>>>>
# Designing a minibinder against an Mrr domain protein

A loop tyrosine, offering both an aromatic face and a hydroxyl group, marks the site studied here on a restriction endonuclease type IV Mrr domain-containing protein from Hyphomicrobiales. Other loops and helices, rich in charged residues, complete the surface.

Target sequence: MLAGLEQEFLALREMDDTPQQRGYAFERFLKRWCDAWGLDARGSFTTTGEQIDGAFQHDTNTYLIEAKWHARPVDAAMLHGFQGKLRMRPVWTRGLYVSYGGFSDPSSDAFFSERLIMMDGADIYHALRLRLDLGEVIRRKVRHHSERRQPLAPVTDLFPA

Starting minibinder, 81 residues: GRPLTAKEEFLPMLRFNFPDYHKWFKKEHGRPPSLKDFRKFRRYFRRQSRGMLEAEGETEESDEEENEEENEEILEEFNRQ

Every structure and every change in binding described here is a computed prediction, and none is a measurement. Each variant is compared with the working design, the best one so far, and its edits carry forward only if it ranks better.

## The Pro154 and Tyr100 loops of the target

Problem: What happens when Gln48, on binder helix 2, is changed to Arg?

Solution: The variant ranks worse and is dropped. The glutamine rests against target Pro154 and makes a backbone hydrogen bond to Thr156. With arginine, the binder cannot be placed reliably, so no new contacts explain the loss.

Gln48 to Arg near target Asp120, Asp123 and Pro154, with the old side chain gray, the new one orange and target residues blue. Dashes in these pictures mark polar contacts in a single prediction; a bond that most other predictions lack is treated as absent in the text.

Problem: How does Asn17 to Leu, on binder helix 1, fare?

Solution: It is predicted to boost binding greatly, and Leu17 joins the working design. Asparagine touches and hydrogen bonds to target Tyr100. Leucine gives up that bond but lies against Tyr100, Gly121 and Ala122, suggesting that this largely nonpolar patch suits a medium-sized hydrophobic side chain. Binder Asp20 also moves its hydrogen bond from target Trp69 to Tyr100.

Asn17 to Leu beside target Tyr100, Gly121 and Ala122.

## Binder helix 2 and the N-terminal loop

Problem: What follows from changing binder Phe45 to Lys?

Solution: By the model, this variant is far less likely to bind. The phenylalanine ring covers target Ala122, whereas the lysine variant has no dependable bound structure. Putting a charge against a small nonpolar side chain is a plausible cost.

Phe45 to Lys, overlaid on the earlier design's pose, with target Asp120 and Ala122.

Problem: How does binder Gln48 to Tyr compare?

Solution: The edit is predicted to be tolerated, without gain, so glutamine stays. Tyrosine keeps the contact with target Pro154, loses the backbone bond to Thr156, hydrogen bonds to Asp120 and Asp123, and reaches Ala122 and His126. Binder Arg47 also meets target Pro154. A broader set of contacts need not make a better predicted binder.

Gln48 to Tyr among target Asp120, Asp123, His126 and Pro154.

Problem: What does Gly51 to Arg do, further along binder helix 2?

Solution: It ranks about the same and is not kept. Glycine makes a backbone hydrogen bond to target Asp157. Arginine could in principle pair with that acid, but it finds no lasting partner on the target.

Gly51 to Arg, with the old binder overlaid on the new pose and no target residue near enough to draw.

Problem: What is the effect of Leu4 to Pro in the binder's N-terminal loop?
<<<<
>>>>
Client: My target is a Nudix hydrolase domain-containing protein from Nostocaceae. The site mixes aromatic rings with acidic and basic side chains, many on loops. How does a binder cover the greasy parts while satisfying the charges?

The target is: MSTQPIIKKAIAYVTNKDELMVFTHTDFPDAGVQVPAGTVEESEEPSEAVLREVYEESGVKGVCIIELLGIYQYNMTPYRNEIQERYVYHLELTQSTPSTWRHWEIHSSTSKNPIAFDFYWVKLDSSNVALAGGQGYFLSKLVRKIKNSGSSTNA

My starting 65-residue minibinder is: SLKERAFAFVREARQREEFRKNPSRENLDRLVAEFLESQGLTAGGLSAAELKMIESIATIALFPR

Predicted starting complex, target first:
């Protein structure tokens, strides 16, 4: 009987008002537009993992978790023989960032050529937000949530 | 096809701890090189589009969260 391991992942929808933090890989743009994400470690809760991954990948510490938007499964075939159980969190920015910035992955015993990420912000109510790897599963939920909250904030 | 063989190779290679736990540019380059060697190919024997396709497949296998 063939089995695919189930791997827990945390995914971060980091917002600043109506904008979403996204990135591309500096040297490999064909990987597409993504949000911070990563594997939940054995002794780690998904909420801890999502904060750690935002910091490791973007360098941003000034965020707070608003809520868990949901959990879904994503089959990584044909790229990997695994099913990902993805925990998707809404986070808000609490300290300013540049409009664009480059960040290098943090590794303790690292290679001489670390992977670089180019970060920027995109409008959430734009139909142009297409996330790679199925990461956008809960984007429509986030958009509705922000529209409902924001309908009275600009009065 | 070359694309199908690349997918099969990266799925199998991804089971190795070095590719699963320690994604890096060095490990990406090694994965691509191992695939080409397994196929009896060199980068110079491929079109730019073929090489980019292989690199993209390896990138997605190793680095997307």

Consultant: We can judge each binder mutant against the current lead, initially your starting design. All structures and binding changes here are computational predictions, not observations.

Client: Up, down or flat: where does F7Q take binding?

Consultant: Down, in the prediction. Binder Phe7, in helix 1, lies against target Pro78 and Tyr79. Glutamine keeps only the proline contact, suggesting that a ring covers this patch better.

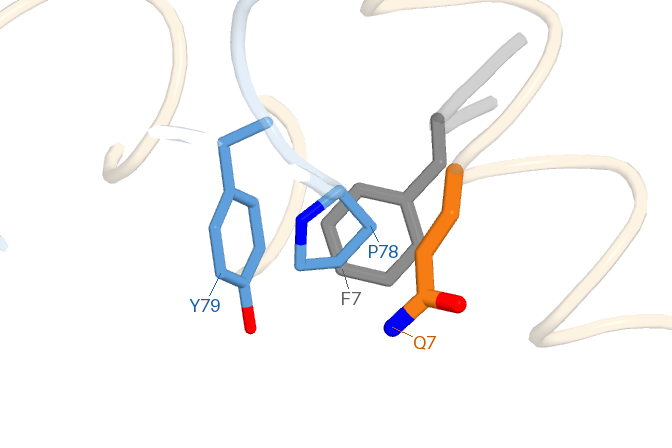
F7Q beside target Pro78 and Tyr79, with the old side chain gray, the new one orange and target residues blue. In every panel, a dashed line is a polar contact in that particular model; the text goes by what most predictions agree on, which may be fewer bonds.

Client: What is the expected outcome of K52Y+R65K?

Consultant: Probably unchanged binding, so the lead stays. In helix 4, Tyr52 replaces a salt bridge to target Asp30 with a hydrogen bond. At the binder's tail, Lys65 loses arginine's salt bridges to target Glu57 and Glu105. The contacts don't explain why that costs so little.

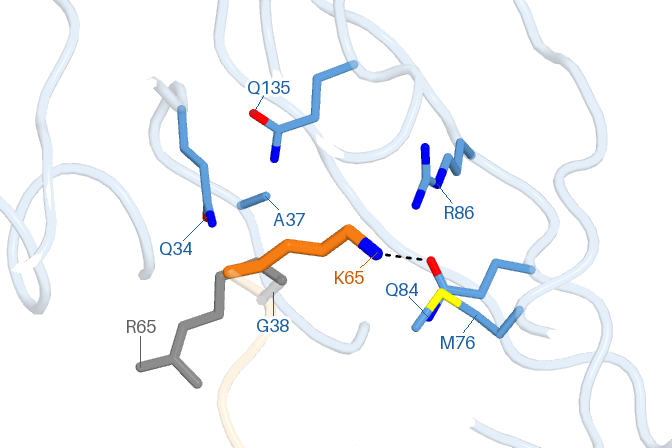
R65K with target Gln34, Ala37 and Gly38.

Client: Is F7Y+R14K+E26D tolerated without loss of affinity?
<<<<
TASK – Return a copy of each line in the entries that contains "pose".

TASK OUTPUT –
Phe45 to Lys, overlaid on the earlier design's pose, with target Asp120 and Ala122.
Gly51 to Arg, with the old binder overlaid on the new pose and no target residue near enough to draw.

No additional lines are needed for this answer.